◆ **Problem requirements**: The response should be the lines of the data, starting at the first and ending at the one that contains "Predicted complex (target, then", copied without change.

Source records
────────────────

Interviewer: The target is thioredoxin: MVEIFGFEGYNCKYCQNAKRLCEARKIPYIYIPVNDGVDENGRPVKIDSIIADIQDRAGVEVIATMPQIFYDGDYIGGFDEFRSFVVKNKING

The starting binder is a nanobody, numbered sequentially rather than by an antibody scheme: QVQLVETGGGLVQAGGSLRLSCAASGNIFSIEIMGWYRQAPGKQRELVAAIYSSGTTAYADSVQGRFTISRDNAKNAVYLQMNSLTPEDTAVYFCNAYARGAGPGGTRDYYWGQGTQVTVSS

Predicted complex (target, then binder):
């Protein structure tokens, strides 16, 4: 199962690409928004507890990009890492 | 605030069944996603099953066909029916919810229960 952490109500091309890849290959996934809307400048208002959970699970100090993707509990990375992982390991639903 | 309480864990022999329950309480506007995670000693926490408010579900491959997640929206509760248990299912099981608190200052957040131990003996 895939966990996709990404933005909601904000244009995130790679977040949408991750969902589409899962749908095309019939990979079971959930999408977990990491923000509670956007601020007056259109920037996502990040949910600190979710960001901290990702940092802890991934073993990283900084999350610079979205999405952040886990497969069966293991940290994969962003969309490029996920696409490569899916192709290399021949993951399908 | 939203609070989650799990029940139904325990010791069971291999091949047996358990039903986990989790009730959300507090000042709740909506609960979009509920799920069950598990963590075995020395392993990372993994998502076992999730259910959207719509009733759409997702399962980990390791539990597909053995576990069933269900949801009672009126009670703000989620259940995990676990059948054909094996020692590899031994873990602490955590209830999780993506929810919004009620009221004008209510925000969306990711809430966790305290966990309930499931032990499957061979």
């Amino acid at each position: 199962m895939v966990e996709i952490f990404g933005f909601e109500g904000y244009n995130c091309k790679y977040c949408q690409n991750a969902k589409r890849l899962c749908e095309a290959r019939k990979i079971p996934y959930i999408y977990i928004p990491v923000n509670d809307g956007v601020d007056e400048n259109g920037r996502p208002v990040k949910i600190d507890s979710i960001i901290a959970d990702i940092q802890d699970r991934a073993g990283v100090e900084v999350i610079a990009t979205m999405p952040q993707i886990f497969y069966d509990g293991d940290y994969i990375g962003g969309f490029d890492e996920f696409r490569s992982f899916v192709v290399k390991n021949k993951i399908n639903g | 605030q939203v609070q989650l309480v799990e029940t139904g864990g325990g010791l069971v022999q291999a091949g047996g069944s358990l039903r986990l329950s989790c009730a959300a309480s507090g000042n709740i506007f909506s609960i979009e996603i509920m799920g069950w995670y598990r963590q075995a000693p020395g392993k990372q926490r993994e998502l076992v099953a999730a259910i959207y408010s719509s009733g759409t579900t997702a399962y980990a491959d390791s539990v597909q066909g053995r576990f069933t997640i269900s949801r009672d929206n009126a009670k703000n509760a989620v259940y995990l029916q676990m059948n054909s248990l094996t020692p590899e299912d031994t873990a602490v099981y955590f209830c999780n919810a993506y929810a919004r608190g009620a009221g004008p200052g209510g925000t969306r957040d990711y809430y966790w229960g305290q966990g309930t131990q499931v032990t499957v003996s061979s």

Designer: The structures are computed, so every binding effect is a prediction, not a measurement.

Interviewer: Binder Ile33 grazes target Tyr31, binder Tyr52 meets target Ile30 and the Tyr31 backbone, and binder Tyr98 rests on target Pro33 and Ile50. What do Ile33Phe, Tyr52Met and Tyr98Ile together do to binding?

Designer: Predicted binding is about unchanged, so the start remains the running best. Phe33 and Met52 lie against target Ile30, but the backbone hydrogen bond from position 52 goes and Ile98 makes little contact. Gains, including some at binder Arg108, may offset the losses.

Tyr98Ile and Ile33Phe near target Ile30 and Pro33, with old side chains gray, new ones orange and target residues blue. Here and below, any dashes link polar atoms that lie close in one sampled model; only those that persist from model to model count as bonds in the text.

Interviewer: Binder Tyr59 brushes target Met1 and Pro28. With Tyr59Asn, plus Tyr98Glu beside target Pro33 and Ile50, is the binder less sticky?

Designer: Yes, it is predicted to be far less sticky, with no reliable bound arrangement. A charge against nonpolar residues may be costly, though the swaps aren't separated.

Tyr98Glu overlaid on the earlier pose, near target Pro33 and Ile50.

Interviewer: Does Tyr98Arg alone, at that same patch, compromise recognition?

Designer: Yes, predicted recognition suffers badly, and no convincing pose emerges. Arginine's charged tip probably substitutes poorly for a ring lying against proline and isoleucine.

────────────────

◆ **Solution**:
Interviewer: The target is thioredoxin: MVEIFGFEGYNCKYCQNAKRLCEARKIPYIYIPVNDGVDENGRPVKIDSIIADIQDRAGVEVIATMPQIFYDGDYIGGFDEFRSFVVKNKING

The starting binder is a nanobody, numbered sequentially rather than by an antibody scheme: QVQLVETGGGLVQAGGSLRLSCAASGNIFSIEIMGWYRQAPGKQRELVAAIYSSGTTAYADSVQGRFTISRDNAKNAVYLQMNSLTPEDTAVYFCNAYARGAGPGGTRDYYWGQGTQVTVSS

Predicted complex (target, then binder):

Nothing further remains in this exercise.